**Activity**
Please give the lines below again exactly as they stand, from the one that contains "Light proline 98 to phenylalanine near" up to and including the one that contains "## 5. Heavy Gly50 and light Leu96", leaving all pictures out.

□ □ □ □

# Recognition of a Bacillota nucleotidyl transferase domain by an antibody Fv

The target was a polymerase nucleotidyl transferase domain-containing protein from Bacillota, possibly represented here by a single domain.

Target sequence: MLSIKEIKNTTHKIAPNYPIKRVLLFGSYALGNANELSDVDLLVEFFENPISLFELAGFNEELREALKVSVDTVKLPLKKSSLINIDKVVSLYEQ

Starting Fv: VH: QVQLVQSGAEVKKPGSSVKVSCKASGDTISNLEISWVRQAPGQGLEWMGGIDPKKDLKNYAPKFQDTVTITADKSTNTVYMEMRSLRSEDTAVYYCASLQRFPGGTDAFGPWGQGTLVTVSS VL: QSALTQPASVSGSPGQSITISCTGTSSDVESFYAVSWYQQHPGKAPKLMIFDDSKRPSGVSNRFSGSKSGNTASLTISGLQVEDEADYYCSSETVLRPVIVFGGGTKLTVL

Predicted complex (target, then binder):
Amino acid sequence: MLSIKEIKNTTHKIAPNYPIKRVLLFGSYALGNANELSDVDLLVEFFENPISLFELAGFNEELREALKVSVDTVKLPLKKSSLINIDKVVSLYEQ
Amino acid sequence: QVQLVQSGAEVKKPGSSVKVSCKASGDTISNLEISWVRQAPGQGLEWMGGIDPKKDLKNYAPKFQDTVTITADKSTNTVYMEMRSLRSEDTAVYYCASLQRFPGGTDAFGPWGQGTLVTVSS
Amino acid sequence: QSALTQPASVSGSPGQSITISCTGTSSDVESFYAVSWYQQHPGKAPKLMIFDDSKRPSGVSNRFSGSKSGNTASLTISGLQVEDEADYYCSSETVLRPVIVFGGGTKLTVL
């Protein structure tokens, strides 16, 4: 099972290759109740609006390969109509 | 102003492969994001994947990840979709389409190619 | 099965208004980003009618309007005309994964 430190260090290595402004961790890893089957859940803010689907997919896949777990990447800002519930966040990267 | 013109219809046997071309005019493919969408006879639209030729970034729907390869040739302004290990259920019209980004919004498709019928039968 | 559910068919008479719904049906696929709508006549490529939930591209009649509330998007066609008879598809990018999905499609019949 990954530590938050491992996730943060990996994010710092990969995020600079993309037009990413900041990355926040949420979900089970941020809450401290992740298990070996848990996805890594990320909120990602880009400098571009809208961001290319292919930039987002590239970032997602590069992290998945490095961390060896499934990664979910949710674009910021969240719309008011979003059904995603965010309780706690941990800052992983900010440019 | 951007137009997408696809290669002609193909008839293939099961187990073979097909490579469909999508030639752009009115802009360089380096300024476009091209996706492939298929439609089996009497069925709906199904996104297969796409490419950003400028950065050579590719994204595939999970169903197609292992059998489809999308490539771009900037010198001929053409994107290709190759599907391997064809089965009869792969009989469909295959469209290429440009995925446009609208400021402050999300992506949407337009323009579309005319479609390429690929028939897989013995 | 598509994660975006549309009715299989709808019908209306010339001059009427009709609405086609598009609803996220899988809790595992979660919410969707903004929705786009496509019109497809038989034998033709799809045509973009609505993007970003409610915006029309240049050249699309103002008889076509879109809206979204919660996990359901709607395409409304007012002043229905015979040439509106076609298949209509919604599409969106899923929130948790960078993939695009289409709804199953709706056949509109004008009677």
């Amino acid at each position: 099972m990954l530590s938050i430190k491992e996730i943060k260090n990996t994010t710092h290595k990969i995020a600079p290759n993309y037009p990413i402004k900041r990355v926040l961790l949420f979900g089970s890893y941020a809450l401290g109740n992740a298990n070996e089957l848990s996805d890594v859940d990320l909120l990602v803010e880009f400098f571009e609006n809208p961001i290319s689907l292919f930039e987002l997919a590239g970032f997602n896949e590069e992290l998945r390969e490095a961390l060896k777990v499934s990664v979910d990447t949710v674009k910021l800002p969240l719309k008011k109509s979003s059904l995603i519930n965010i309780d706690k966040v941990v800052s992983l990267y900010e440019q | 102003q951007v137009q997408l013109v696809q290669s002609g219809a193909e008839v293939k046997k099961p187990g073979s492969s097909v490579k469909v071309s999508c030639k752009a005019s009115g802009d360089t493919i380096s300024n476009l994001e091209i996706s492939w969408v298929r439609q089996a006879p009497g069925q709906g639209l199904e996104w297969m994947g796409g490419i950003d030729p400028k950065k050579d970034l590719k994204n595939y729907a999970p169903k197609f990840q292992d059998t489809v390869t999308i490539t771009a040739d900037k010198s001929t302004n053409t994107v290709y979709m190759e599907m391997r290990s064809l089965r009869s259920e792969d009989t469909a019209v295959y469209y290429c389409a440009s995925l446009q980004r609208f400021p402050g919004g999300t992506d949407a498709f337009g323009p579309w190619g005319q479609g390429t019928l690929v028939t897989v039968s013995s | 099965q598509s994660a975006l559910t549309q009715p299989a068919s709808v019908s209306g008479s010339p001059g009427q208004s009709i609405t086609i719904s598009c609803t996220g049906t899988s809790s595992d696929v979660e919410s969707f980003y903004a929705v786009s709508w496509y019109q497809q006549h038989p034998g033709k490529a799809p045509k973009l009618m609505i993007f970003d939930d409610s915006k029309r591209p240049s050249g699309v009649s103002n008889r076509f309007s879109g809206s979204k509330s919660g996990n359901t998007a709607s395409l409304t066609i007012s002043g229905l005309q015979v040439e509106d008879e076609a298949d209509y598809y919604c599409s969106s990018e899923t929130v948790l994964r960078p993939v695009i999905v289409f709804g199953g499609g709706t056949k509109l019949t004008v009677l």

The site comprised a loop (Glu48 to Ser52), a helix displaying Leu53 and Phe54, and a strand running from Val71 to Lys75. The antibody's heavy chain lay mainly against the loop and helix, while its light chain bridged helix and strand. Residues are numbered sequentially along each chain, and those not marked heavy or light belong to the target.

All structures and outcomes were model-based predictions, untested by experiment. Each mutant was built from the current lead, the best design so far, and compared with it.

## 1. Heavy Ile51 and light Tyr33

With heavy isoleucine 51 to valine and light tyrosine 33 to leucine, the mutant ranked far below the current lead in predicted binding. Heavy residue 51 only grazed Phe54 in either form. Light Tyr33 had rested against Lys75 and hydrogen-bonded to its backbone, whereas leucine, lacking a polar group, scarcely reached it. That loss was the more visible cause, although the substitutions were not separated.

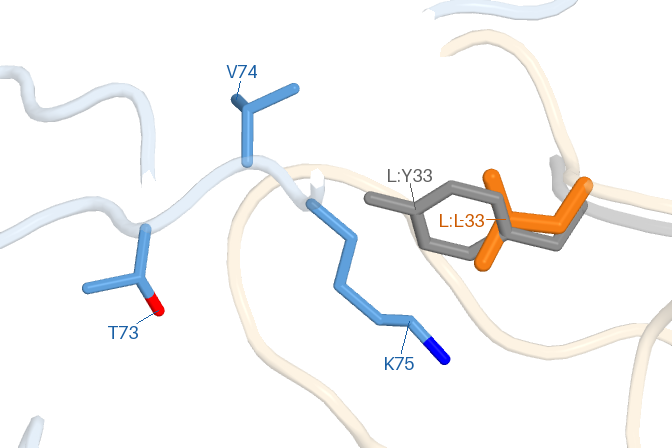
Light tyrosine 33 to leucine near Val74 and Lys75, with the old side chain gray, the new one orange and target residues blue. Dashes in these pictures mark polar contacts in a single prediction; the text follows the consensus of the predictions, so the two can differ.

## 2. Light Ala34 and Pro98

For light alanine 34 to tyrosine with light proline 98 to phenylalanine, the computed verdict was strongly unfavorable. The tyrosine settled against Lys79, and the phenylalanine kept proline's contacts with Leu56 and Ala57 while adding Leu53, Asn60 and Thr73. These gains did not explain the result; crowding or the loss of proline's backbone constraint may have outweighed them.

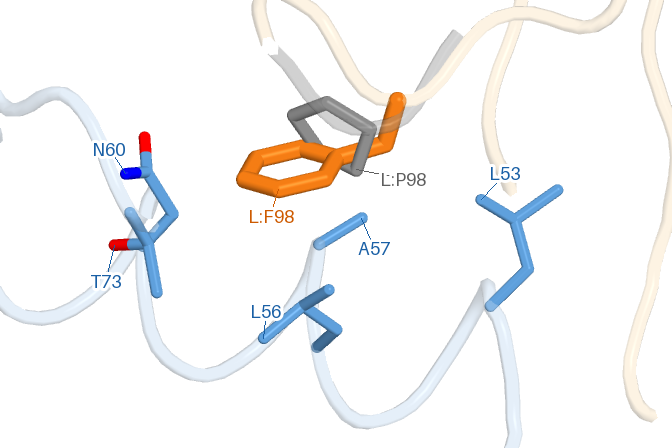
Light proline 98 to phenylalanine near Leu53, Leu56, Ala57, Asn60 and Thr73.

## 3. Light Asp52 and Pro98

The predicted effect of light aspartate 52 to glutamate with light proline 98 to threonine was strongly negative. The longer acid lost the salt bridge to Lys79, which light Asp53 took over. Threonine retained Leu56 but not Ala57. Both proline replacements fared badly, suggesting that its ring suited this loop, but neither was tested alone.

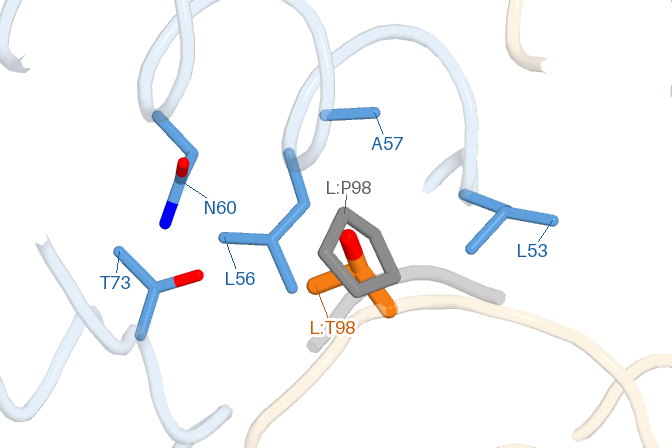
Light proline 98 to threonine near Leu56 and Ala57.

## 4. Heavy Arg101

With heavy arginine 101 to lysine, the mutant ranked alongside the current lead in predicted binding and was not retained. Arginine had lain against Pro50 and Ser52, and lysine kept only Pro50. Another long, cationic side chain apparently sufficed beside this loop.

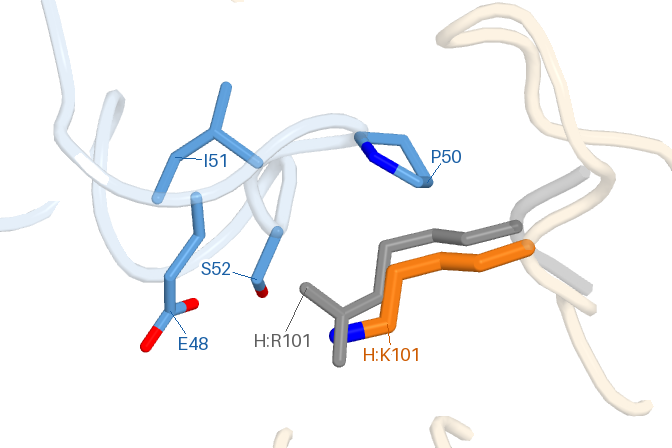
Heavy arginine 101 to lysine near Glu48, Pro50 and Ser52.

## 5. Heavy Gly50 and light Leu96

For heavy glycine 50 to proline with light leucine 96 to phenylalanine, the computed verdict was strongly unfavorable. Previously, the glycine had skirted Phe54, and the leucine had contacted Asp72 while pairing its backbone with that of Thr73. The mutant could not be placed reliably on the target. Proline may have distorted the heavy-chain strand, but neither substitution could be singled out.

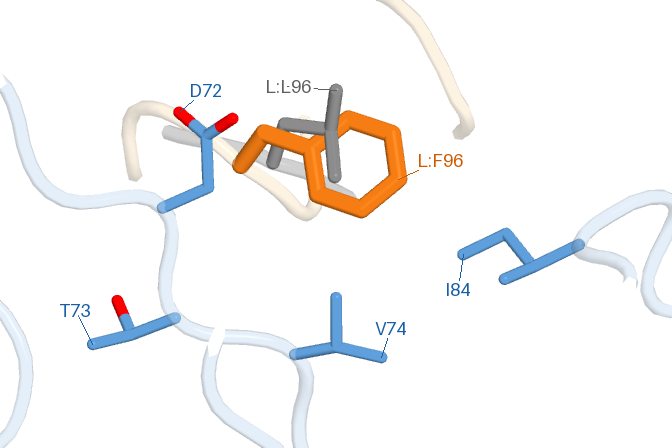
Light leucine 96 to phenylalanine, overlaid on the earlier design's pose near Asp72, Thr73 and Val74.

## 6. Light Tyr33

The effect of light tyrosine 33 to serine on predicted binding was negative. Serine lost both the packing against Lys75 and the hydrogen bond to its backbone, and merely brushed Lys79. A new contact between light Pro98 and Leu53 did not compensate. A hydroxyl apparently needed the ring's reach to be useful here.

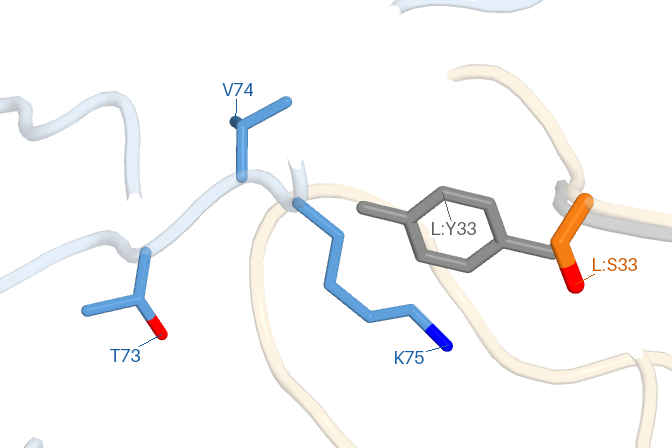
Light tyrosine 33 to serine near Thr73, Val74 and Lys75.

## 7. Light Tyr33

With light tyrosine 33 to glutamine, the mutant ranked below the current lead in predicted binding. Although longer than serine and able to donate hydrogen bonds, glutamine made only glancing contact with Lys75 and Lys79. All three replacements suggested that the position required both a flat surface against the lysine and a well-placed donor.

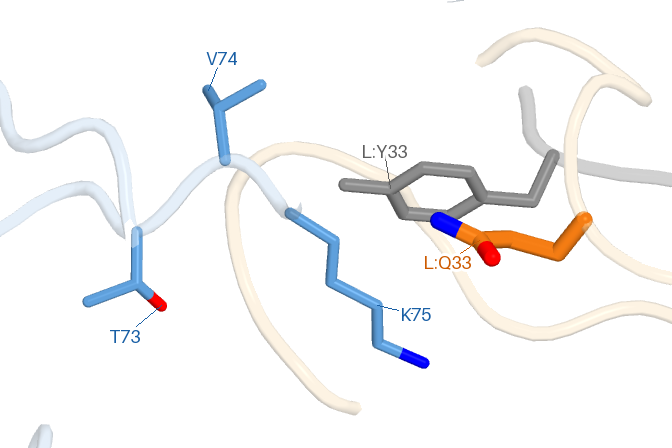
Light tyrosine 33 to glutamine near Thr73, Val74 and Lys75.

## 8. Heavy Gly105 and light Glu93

□ □ □ □

**Response box**
Light proline 98 to phenylalanine near Leu53, Leu56, Ala57, Asn60 and Thr73.

## 3. Light Asp52 and Pro98

The predicted effect of light aspartate 52 to glutamate with light proline 98 to threonine was strongly negative. The longer acid lost the salt bridge to Lys79, which light Asp53 took over. Threonine retained Leu56 but not Ala57. Both proline replacements fared badly, suggesting that its ring suited this loop, but neither was tested alone.

Light proline 98 to threonine near Leu56 and Ala57.

## 4. Heavy Arg101

With heavy arginine 101 to lysine, the mutant ranked alongside the current lead in predicted binding and was not retained. Arginine had lain against Pro50 and Ser52, and lysine kept only Pro50. Another long, cationic side chain apparently sufficed beside this loop.

Heavy arginine 101 to lysine near Glu48, Pro50 and Ser52.

## 5. Heavy Gly50 and light Leu96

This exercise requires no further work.